BEGIN
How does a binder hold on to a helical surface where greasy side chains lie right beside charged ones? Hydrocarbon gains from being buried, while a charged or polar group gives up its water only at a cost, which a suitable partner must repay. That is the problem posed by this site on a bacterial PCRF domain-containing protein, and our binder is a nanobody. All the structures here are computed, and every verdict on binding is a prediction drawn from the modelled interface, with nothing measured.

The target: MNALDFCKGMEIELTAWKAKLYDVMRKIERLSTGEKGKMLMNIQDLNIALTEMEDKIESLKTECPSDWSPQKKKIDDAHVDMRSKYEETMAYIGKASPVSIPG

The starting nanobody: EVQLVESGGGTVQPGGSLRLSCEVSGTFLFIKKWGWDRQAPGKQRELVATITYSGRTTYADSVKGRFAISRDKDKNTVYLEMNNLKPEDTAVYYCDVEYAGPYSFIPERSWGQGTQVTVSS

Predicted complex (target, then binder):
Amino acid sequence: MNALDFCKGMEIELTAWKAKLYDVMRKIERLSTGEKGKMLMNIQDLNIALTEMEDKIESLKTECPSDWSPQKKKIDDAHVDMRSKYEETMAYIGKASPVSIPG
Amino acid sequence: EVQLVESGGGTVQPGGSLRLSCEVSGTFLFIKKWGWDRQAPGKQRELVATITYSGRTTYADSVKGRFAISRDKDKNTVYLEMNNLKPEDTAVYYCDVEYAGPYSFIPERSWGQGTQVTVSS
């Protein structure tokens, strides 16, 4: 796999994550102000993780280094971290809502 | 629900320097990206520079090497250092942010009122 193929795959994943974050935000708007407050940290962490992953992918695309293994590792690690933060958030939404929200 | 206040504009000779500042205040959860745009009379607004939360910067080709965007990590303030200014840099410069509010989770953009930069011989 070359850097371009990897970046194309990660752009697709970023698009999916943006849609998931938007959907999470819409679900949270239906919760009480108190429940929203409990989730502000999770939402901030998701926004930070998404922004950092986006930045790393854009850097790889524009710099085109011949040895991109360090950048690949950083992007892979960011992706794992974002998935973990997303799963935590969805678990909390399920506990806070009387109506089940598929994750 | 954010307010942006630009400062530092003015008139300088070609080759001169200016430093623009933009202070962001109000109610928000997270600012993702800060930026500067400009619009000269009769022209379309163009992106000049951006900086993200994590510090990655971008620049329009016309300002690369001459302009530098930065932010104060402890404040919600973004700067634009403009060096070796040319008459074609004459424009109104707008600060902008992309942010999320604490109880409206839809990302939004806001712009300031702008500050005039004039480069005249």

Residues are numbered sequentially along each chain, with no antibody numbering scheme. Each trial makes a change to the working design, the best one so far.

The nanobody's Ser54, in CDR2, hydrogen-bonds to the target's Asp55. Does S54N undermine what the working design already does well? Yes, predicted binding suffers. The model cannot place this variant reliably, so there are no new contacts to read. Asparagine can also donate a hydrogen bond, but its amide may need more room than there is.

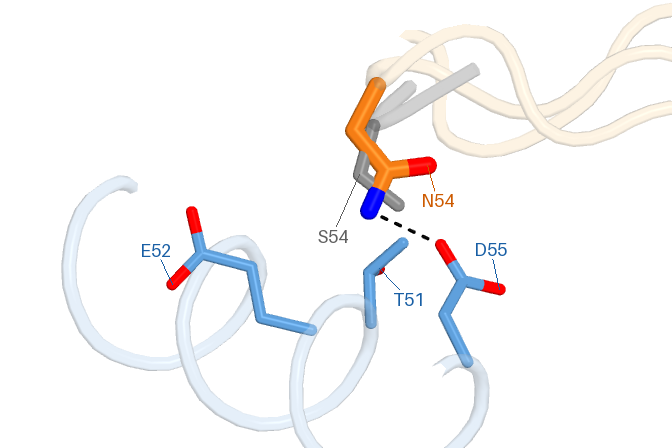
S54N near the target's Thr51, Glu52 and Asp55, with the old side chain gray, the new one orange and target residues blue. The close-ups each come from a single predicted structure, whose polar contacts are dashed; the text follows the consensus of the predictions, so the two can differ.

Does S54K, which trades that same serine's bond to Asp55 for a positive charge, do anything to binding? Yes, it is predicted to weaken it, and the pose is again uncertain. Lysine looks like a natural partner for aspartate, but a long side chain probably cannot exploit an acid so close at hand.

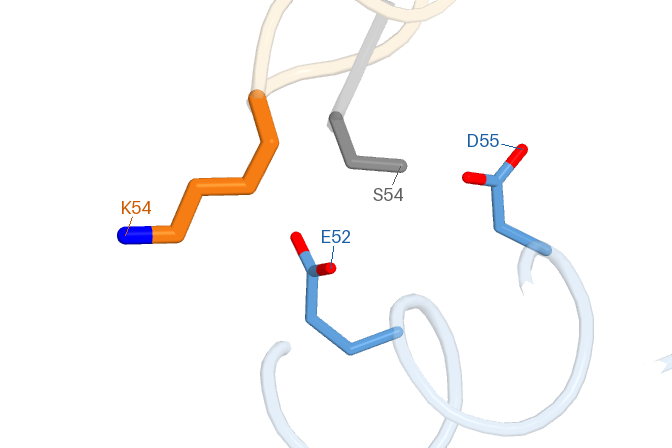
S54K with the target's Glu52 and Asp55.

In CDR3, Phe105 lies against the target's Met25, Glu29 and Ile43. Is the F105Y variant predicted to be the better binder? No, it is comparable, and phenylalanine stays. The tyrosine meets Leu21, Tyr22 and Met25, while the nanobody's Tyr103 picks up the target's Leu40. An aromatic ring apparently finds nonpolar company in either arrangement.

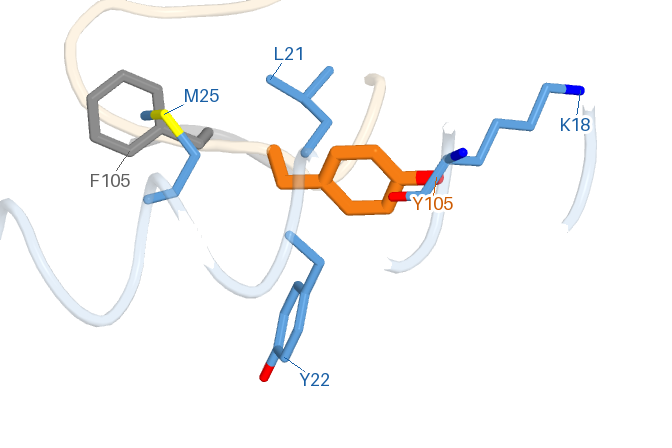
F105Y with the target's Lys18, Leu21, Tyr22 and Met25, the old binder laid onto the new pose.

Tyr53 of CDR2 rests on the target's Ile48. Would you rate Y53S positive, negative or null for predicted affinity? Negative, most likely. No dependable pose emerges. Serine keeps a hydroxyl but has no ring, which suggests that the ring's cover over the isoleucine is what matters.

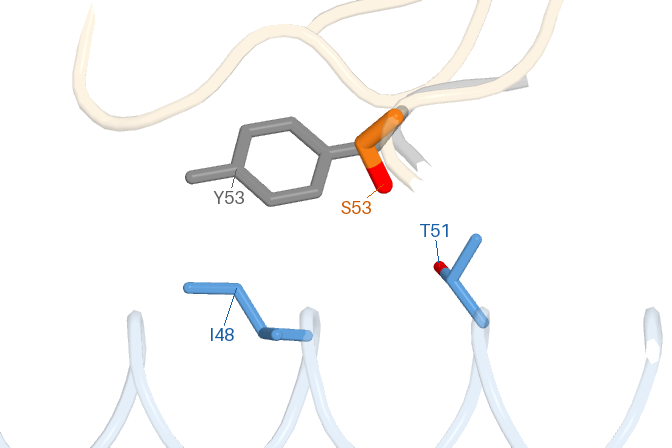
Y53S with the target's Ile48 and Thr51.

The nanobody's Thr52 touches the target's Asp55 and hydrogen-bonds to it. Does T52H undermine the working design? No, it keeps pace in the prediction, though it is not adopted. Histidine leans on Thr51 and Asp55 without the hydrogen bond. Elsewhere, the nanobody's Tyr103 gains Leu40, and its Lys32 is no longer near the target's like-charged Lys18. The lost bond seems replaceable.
END
How to complete this task:
Since only the text is needed, retype the data above exactly and omit the pictures.

Exercise output:
How does a binder hold on to a helical surface where greasy side chains lie right beside charged ones? Hydrocarbon gains from being buried, while a charged or polar group gives up its water only at a cost, which a suitable partner must repay. That is the problem posed by this site on a bacterial PCRF domain-containing protein, and our binder is a nanobody. All the structures here are computed, and every verdict on binding is a prediction drawn from the modelled interface, with nothing measured.

The target: MNALDFCKGMEIELTAWKAKLYDVMRKIERLSTGEKGKMLMNIQDLNIALTEMEDKIESLKTECPSDWSPQKKKIDDAHVDMRSKYEETMAYIGKASPVSIPG

The starting nanobody: EVQLVESGGGTVQPGGSLRLSCEVSGTFLFIKKWGWDRQAPGKQRELVATITYSGRTTYADSVKGRFAISRDKDKNTVYLEMNNLKPEDTAVYYCDVEYAGPYSFIPERSWGQGTQVTVSS

Predicted complex (target, then binder):
Amino acid sequence: MNALDFCKGMEIELTAWKAKLYDVMRKIERLSTGEKGKMLMNIQDLNIALTEMEDKIESLKTECPSDWSPQKKKIDDAHVDMRSKYEETMAYIGKASPVSIPG
Amino acid sequence: EVQLVESGGGTVQPGGSLRLSCEVSGTFLFIKKWGWDRQAPGKQRELVATITYSGRTTYADSVKGRFAISRDKDKNTVYLEMNNLKPEDTAVYYCDVEYAGPYSFIPERSWGQGTQVTVSS
């Protein structure tokens, strides 16, 4: 796999994550102000993780280094971290809502 | 629900320097990206520079090497250092942010009122 193929795959994943974050935000708007407050940290962490992953992918695309293994590792690690933060958030939404929200 | 206040504009000779500042205040959860745009009379607004939360910067080709965007990590303030200014840099410069509010989770953009930069011989 070359850097371009990897970046194309990660752009697709970023698009999916943006849609998931938007959907999470819409679900949270239906919760009480108190429940929203409990989730502000999770939402901030998701926004930070998404922004950092986006930045790393854009850097790889524009710099085109011949040895991109360090950048690949950083992007892979960011992706794992974002998935973990997303799963935590969805678990909390399920506990806070009387109506089940598929994750 | 954010307010942006630009400062530092003015008139300088070609080759001169200016430093623009933009202070962001109000109610928000997270600012993702800060930026500067400009619009000269009769022209379309163009992106000049951006900086993200994590510090990655971008620049329009016309300002690369001459302009530098930065932010104060402890404040919600973004700067634009403009060096070796040319008459074609004459424009109104707008600060902008992309942010999320604490109880409206839809990302939004806001712009300031702008500050005039004039480069005249």

Residues are numbered sequentially along each chain, with no antibody numbering scheme. Each trial makes a change to the working design, the best one so far.

The nanobody's Ser54, in CDR2, hydrogen-bonds to the target's Asp55. Does S54N undermine what the working design already does well? Yes, predicted binding suffers. The model cannot place this variant reliably, so there are no new contacts to read. Asparagine can also donate a hydrogen bond, but its amide may need more room than there is.

S54N near the target's Thr51, Glu52 and Asp55, with the old side chain gray, the new one orange and target residues blue. The close-ups each come from a single predicted structure, whose polar contacts are dashed; the text follows the consensus of the predictions, so the two can differ.

Does S54K, which trades that same serine's bond to Asp55 for a positive charge, do anything to binding? Yes, it is predicted to weaken it, and the pose is again uncertain. Lysine looks like a natural partner for aspartate, but a long side chain probably cannot exploit an acid so close at hand.

S54K with the target's Glu52 and Asp55.

In CDR3, Phe105 lies against the target's Met25, Glu29 and Ile43. Is the F105Y variant predicted to be the better binder? No, it is comparable, and phenylalanine stays. The tyrosine meets Leu21, Tyr22 and Met25, while the nanobody's Tyr103 picks up the target's Leu40. An aromatic ring apparently finds nonpolar company in either arrangement.

F105Y with the target's Lys18, Leu21, Tyr22 and Met25, the old binder laid onto the new pose.

Tyr53 of CDR2 rests on the target's Ile48. Would you rate Y53S positive, negative or null for predicted affinity? Negative, most likely. No dependable pose emerges. Serine keeps a hydroxyl but has no ring, which suggests that the ring's cover over the isoleucine is what matters.

Y53S with the target's Ile48 and Thr51.

The nanobody's Thr52 touches the target's Asp55 and hydrogen-bonds to it. Does T52H undermine the working design? No, it keeps pace in the prediction, though it is not adopted. Histidine leans on Thr51 and Asp55 without the hydrogen bond. Elsewhere, the nanobody's Tyr103 gains Leu40, and its Lys32 is no longer near the target's like-charged Lys18. The lost bond seems replaceable.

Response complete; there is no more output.